After a crazy week of settling back in both dorm room and classroom, today turned out to be a more wonderful end to the week than I had hoped it to be. It was cold, and windy...but I love the cold (you have no idea). Besides, it was the good type of cold, the brisk type that makes you appreciate even a mediocre a cup of hot chocolate even more and actually look forward to going back to the sauna that passes for your dorm room. I got to do something I have been looking forward to since I got accepted to VT...I had to break out the long-johns. Words cannot express how much I love being back in a place where people actually know what long-johns are, let alone have the opportunity to wear them. Even what I thought was going to be the low point of the day (my four hour, Friday afternoon, lab) turned out to be a good thing. While I still think Friday afternoon labs should be banned, I am actually looking forward to the class, it's something I know I am going to enjoy: Wildlife Field Biology.
The absolute best part of the day, though--and my reason for this post--was the Nav bonfire. I love a good fire, I love 'smores, and I love being outside. Most of all, I love the fellowship. Every time we get together, I am reminded of exactly how much I am blessed just to be able to spend time with a group of committed Christians. It's sad how many Christians just don't understand the importance and benefits of fellowship.

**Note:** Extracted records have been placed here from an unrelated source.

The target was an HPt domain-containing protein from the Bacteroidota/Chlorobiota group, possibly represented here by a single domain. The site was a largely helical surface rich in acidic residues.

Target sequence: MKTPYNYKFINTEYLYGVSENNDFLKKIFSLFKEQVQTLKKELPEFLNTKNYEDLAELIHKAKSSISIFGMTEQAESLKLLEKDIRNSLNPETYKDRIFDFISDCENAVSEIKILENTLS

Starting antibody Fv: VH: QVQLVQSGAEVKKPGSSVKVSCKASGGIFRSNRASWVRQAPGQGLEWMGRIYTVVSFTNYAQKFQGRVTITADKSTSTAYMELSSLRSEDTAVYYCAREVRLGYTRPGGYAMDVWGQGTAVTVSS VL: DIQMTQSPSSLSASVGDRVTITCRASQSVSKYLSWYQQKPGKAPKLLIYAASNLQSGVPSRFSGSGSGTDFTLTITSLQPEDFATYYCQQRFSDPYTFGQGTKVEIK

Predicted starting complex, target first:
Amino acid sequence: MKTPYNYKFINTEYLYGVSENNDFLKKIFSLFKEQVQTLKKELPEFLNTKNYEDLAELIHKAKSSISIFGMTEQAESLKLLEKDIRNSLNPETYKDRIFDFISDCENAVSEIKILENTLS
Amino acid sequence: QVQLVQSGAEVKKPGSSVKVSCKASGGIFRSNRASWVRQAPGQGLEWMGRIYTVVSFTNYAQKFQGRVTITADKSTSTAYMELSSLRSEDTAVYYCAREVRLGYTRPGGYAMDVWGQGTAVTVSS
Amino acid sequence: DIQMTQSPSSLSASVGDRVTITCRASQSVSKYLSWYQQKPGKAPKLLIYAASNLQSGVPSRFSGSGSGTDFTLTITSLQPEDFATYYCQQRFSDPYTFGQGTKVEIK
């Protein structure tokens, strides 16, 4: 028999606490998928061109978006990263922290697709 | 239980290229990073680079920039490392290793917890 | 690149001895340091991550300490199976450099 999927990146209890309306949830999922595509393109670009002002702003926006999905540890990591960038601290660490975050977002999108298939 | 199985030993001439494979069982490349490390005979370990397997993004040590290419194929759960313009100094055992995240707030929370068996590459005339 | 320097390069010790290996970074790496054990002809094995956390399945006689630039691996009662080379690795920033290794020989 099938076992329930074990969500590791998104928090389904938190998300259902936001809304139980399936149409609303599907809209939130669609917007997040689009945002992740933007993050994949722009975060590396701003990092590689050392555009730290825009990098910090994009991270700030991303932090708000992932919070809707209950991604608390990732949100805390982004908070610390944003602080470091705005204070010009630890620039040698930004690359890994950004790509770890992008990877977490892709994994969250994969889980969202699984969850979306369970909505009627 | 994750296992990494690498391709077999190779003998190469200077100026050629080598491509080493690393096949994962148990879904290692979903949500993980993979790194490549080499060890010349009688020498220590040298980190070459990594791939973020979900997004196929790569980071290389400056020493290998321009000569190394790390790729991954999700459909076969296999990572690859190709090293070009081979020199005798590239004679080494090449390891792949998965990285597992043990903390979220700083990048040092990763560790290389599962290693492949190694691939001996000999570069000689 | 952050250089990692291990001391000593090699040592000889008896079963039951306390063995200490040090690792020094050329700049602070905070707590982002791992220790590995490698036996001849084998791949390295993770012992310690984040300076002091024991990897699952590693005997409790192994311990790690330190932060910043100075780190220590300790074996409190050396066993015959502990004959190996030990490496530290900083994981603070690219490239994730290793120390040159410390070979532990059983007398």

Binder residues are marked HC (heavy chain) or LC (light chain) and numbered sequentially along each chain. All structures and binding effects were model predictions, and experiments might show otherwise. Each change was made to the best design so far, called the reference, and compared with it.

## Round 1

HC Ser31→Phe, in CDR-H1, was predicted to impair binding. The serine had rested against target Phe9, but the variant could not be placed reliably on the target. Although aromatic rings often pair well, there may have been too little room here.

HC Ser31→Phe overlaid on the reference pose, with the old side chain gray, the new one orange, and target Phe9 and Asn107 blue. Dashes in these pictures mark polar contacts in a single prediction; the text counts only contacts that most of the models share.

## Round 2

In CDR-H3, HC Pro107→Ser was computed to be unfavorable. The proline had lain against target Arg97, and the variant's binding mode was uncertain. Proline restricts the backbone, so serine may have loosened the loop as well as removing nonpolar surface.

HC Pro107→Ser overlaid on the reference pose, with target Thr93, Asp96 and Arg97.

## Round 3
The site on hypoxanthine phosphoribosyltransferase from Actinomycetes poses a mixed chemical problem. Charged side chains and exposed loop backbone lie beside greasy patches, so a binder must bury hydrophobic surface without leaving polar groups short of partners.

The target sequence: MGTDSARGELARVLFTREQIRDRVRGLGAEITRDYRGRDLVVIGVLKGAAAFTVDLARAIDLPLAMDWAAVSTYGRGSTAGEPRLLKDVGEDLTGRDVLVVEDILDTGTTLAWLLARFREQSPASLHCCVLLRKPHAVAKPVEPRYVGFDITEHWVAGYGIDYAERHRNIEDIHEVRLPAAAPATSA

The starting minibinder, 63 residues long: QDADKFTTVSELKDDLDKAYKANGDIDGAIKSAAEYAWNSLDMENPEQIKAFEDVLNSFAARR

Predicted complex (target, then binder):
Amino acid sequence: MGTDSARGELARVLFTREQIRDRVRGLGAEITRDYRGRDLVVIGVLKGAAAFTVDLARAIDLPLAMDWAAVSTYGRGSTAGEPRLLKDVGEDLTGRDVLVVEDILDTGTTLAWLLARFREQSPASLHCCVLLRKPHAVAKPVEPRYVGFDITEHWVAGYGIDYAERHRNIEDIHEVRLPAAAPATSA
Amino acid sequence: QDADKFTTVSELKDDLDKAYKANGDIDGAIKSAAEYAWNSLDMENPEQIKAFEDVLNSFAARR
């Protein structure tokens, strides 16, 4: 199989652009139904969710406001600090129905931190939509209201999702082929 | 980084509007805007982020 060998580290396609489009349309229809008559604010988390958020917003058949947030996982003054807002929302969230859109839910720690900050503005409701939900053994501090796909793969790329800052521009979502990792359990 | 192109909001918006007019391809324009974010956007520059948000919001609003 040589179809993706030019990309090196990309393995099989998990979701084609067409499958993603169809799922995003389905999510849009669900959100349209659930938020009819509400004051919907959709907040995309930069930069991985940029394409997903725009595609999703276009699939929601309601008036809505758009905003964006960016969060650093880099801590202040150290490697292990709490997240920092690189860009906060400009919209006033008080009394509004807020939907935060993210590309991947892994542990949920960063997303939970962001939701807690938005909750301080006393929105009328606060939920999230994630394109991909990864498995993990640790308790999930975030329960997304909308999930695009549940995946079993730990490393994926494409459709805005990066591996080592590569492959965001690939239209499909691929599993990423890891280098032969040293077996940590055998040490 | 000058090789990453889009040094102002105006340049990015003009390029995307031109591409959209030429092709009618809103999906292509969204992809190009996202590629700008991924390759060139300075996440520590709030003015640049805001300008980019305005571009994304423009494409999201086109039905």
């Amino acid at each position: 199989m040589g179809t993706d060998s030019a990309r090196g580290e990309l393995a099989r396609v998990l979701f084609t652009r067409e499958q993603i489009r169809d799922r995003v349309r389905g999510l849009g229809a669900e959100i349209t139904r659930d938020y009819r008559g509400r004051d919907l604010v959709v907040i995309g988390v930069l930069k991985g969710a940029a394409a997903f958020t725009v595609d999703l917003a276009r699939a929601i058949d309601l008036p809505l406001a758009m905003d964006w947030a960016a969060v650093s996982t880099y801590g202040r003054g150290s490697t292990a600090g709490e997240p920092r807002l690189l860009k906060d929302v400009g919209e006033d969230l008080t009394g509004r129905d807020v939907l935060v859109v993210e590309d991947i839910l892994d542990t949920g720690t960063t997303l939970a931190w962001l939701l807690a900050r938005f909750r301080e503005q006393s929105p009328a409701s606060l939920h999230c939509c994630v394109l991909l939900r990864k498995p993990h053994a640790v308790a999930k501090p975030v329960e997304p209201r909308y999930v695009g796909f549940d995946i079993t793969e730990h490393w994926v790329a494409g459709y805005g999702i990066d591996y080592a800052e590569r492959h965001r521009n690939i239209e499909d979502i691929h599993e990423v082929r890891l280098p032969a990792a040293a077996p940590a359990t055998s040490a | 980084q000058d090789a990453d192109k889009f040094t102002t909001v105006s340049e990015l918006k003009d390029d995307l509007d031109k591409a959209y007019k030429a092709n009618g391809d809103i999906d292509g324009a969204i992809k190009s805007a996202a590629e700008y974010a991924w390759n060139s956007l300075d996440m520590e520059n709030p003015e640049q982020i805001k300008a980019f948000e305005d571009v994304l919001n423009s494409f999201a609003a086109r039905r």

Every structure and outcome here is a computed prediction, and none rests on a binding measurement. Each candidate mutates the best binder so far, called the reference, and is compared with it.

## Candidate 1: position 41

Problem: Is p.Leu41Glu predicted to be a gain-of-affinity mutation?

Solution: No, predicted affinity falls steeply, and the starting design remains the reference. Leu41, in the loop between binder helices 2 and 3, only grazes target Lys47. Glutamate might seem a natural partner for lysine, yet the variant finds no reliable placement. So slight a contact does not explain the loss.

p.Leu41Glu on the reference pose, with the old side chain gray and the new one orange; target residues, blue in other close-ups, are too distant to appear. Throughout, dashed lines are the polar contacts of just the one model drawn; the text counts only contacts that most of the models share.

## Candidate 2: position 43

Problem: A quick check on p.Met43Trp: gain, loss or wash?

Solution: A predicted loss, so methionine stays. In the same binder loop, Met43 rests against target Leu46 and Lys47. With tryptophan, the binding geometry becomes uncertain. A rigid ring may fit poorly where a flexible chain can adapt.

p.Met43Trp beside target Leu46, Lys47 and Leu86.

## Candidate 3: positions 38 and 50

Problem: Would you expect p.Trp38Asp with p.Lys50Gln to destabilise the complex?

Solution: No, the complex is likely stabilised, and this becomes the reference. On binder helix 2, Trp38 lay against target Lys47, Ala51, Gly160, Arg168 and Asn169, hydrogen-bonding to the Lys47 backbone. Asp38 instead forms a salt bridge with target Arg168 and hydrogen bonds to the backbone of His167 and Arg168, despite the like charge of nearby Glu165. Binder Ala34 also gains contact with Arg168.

I met a man, Rodrigo, in Costa Rica last summer who didn't think fellowship was that important. He told me that he has been a Christian for nine years but he hadn't really been going to church or getting together with other believers because he wasn't really comfortable around them. Apparently, as he explained, those he came in contact with were too "fanatical" for his taste. (That is another post altogether.) As we talked, Rodrigo asked me to pray for him, specifically that his faith would stay strong. Rodrigo was just finishing his degree in psychology and starting to teach some undergraduate classes at the local university and his beliefs were being challenged daily by peers and students alike. Most of the people that he came in contact with looked at Christianity as theory or fantasy and felt that true intellectuals had no need for such nonsense. Rodrigo didn't have a base to strengthen him. He didn't have a church family to give him the encouragement that he so desperately needed. Without any support coming in, Rodrigo was being spiritually drained.
We have all been guilty of neglecting what should be one of our most powerful assets. I had spent the majority of my church-life not quite being part of the church family. Other than names and faces, I knew only a handful of people at church--and the majority of them through my parents. Every Sunday, we file in, sit next to people we hardly know, and have little contact with anyone save a handshake every so often. Conversations seldom go further than "How are you?" to which nearly every person responds "Good" (or some such variation) no matter how far that may be from the truth.
Since when did Christianity become a private enterprise? Yes, our relationship with God is a personal relationship, and nobody will ever know us as well as God (not even ourselves), but private?
Did Paul keep his walk a private affair? Certainly not. He wrote continually about all that God had done in him, the greatest of sinners. When the Philippians showed concern for Paul, did he shun their attempts at sympathy? No. In fact, he commends them saying: "Nevertheless, you have done well to share with me in my affliction" (Philippians 4:14). And he write this after just having declared: "I can do all things through Him who strengthens me" (Philippians 4:13). God is the source of all strength, but we are still called to "bear one another's burdens" (Galatians 6:2).
How can we "bear one another's burdens" if we refuse to share with people what our burdens are? How can we encourage each other if we don't spend time together? Whose opinion would you value more: a stranger on the bus or your closest friend? "[Let] us consider how to stimulate one another to love and good deeds, not forsaking our own assembling together, as is the habit of some, but encouraging one another; and all the more as you see the day drawing near" (Hebrews 10:24-25).
When we draw together in fellowship, we come together in God's presence and what greater place is there to be? Fellowship is a harbor, a source of encouragement, a time to heal, a place to be girded up so that we can go back out into battle refreshed.